I don't think Spike Lee was a fan.
During a master's tea with an audience of more than 200 students in the Calhoun College dining hall, Lee cited four recent films in which there is a "magical, mystical Negro" character: "The Family Man," "What Dreams May Come," "The Legend of Bagger Vance" and "The Green Mile." In the latter film, Lee noted, a black inmate cures a prison guard of disease simply by touching him; in "The Legend of Bagger Vance," a black man "with all these powers," teaches a young white male (played by actor Matt Damon), how to golf like a champion.
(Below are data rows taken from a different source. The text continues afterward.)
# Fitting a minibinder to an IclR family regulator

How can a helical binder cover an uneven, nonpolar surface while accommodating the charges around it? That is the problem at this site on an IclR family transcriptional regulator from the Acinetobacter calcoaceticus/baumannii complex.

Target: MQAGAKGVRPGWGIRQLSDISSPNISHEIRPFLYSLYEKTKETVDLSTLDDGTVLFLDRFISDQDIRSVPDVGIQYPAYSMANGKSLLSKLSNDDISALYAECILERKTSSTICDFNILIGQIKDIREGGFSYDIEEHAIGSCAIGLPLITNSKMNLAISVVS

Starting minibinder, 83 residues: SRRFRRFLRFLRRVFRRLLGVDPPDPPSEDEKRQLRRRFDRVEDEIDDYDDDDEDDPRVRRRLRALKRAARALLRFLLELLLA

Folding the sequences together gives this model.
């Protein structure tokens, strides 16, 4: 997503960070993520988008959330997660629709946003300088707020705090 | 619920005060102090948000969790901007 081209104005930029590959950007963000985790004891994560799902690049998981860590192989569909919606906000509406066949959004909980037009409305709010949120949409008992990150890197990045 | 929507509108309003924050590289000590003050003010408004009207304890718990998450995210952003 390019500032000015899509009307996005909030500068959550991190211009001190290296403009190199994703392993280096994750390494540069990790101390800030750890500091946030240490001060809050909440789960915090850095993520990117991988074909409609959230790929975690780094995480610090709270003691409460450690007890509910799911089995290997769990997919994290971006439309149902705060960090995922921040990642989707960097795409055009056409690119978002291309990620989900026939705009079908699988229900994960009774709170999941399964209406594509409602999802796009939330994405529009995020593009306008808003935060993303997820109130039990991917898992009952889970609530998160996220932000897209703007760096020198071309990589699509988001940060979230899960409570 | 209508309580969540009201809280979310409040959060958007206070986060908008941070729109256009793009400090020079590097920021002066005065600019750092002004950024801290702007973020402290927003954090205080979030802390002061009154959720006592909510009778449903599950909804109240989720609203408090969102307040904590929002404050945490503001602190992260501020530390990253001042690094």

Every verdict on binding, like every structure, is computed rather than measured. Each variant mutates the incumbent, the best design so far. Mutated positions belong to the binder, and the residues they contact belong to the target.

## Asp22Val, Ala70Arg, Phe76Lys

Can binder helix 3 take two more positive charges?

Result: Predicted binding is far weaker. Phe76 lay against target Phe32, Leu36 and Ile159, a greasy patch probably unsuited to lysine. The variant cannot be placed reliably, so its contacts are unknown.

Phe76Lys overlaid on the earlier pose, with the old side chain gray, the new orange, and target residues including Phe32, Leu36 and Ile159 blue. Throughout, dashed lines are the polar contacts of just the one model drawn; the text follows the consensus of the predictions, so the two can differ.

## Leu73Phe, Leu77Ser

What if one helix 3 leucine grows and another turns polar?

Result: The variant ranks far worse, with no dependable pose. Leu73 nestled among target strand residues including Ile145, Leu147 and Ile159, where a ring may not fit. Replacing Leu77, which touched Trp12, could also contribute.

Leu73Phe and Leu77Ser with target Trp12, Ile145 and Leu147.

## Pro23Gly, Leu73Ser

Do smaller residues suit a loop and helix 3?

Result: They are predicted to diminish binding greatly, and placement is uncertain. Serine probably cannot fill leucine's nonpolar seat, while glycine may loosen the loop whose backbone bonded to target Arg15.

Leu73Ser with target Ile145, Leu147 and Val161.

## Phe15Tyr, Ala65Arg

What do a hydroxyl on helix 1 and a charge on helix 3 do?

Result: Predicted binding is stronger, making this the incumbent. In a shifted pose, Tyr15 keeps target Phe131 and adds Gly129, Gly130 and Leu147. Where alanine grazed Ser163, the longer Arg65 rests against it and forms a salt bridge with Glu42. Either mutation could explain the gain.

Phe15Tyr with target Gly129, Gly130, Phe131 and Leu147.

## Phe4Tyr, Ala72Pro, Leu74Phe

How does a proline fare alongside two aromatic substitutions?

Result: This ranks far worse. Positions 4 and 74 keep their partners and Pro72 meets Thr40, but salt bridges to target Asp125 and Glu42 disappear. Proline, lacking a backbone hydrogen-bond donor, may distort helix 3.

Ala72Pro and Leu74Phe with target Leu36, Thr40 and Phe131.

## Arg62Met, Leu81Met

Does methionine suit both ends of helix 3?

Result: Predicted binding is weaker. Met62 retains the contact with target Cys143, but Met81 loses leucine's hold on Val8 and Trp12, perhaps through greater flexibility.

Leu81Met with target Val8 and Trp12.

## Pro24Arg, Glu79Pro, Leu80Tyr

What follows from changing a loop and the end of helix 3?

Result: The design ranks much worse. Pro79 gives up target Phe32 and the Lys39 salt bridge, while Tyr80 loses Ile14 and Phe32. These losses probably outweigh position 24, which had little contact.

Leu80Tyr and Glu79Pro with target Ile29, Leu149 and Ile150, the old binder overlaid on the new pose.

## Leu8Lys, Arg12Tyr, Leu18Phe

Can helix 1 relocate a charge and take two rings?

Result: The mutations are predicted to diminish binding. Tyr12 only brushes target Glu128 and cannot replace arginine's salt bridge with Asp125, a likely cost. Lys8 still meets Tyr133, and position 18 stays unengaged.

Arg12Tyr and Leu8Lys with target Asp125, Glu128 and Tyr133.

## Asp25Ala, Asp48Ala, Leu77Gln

The film director, who frequently inspired the laughter of his audience as he peppered his talk with expletives, was unreserved in his criticism of this new characterization of blacks, posing to his audience the question: "How is it that black people have these powers but they use them for the benefit of white people?"
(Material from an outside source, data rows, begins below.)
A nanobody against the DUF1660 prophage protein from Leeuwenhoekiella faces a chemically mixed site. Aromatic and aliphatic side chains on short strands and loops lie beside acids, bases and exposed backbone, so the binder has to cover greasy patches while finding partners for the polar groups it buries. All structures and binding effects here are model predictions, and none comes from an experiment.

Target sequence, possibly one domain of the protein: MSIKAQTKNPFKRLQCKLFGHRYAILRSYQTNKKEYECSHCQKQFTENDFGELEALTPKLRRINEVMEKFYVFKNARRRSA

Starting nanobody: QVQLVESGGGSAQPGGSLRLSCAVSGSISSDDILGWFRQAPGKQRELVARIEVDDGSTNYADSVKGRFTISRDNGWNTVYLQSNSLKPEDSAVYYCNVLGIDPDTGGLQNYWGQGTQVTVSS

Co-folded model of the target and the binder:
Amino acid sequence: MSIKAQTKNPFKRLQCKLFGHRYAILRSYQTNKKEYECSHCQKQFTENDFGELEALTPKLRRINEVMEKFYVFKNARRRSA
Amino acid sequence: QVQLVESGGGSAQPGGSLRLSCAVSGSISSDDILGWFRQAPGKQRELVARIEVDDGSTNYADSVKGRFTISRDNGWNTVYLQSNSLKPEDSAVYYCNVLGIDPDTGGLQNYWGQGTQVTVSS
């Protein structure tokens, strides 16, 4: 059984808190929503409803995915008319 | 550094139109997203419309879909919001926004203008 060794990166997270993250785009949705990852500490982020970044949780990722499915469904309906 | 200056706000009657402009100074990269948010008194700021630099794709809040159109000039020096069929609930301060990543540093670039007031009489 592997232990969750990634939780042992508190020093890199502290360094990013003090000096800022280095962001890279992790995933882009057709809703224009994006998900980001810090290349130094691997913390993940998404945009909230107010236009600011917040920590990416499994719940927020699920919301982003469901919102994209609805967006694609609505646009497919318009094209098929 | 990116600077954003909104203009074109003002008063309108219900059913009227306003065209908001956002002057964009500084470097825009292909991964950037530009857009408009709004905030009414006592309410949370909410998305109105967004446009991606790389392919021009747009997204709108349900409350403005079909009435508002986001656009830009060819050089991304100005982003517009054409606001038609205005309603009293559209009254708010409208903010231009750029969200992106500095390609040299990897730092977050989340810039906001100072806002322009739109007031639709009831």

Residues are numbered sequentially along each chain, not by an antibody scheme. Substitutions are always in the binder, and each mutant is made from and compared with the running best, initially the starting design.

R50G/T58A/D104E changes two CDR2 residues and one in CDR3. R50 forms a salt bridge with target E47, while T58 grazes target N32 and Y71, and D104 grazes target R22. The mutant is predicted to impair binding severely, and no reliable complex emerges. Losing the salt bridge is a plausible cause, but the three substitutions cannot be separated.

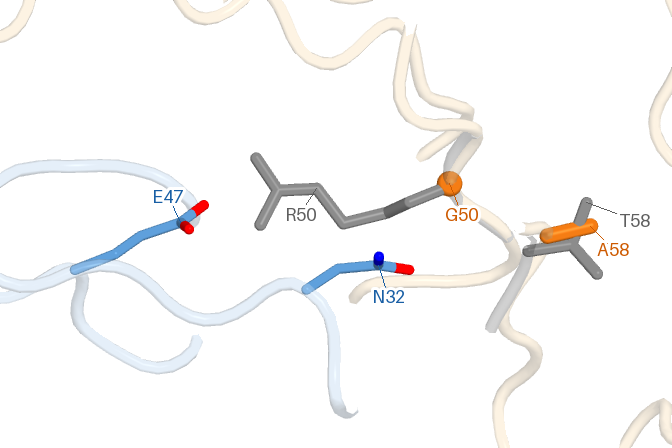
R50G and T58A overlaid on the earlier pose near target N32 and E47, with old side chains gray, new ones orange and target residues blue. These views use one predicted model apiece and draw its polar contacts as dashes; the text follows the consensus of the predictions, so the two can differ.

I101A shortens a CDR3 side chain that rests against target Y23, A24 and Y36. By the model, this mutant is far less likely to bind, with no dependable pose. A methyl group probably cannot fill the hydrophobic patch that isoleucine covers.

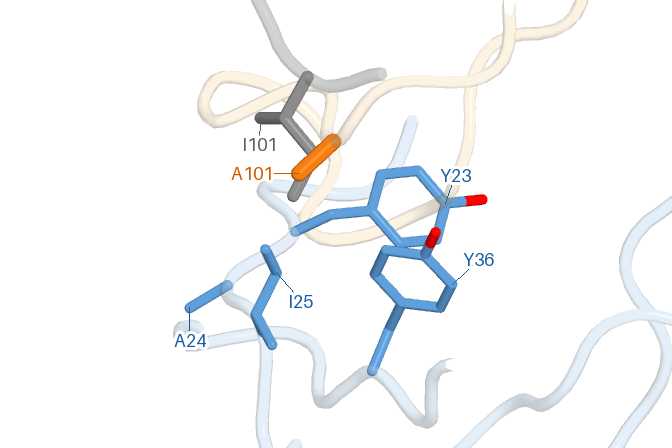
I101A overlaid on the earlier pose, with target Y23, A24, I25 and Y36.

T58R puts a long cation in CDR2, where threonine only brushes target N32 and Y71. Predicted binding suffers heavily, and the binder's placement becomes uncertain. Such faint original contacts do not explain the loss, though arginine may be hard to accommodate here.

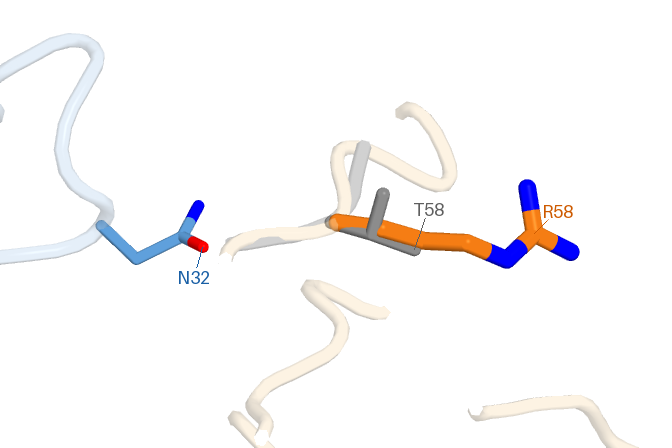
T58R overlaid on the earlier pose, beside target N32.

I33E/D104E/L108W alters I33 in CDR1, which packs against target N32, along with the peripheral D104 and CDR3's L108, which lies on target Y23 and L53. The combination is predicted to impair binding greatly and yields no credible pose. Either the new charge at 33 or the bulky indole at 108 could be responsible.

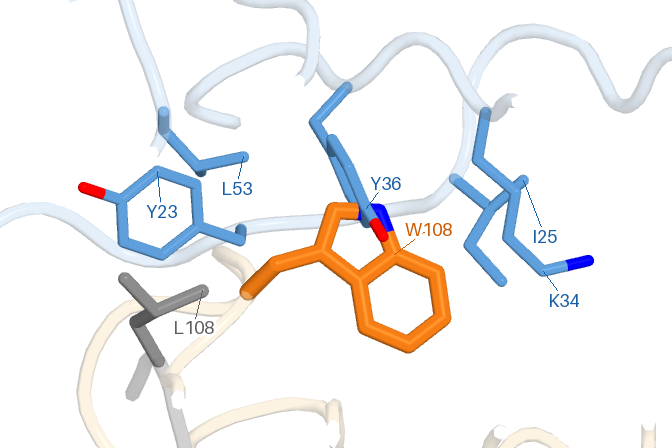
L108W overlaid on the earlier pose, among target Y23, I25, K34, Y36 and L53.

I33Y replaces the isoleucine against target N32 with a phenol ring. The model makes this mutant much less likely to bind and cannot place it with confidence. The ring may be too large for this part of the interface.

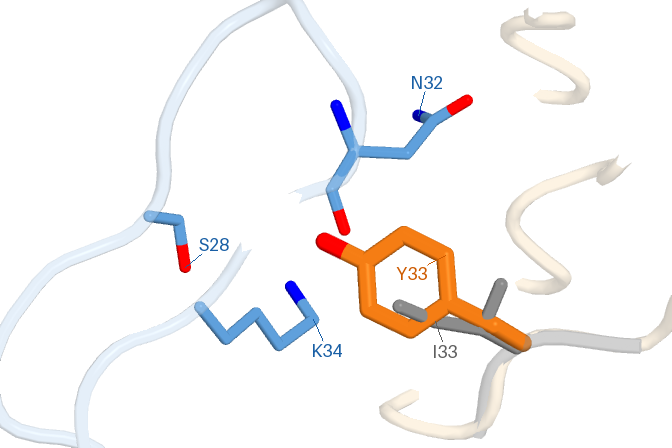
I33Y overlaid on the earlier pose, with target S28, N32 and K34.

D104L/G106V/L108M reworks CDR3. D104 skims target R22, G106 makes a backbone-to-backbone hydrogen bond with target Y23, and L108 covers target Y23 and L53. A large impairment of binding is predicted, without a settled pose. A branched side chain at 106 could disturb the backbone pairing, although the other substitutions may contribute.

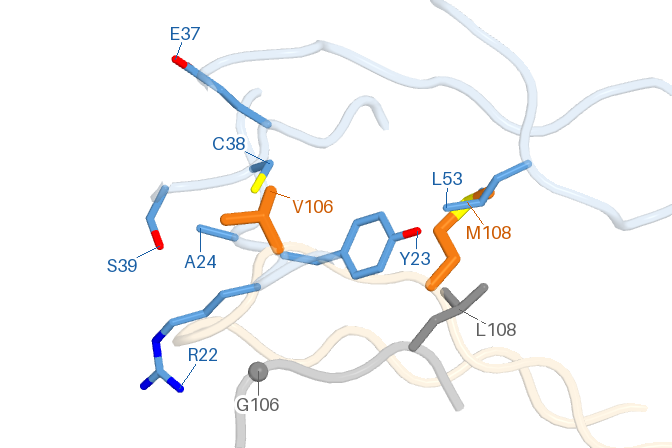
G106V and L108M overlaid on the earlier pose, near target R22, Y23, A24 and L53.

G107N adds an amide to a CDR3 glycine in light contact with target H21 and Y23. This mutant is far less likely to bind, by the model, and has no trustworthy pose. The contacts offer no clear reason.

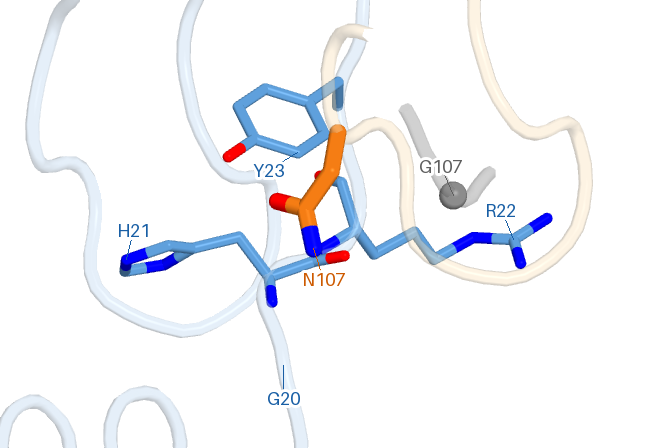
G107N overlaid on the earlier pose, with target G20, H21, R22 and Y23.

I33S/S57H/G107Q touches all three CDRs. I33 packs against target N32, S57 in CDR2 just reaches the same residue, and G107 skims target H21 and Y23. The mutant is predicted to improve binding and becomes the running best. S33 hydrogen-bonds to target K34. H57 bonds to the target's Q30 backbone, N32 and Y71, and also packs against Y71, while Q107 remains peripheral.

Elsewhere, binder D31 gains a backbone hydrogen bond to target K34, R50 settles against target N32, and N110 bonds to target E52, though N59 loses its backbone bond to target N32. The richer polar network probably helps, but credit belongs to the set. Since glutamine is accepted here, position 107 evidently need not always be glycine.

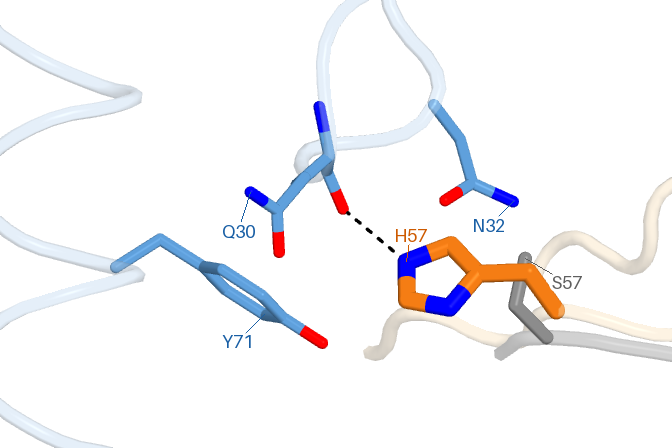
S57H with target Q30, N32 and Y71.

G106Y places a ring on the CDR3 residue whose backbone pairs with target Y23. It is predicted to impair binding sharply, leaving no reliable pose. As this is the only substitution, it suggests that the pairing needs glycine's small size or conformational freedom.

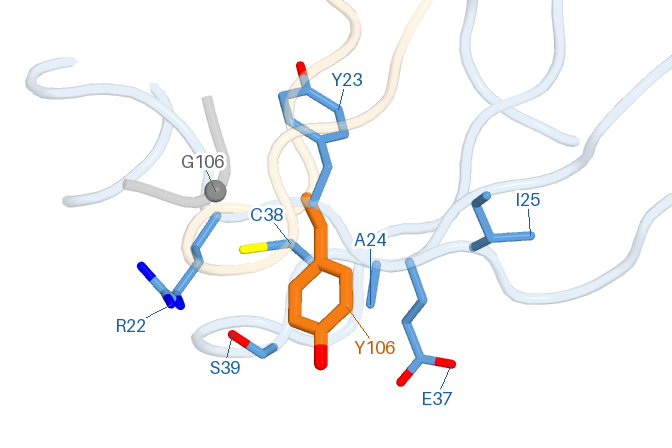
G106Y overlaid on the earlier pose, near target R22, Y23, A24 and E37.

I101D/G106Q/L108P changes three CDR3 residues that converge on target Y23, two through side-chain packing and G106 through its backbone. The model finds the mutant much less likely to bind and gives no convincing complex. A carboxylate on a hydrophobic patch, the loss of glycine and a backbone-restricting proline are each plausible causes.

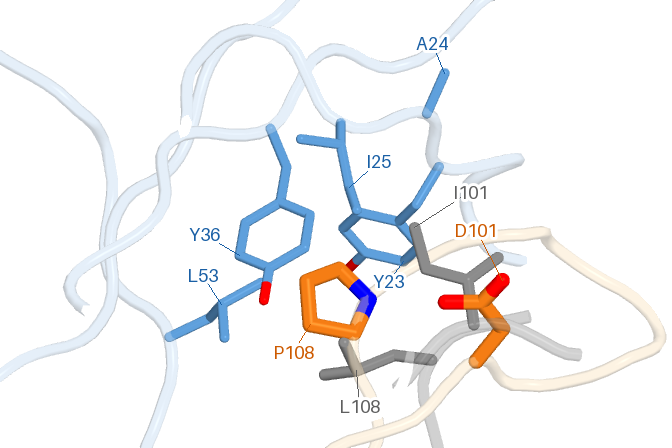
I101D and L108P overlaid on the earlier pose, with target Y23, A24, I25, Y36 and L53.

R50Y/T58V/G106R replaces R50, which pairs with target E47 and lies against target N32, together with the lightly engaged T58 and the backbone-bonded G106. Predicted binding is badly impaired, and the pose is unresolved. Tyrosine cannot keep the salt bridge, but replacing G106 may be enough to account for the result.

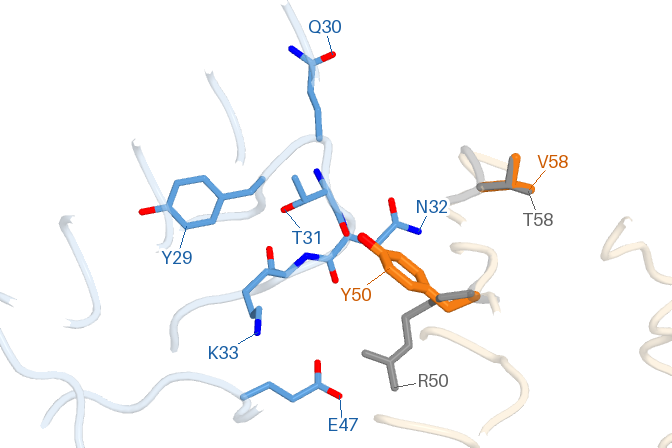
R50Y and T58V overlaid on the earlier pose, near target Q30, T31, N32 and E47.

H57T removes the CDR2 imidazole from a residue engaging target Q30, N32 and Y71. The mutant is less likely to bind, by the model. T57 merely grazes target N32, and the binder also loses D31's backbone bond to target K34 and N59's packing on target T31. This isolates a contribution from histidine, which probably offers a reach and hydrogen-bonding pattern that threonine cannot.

Noting that "The Legend of Bagger Vance" takes place in Depression-era Georgia, a time when lynching of blacks in the South was commonplace, Lee stated, incredulously, "Blacks are getting lynched left and right, and [Bagger Vance is] more concerned about improving Matt Damon's golf swing!
"I gotta sit down; I get mad just thinking about it," continued Lee, standing before his audience wearing a black leather jacket. "They're still doing the same old thing ... recycling the noble savage and the happy slave."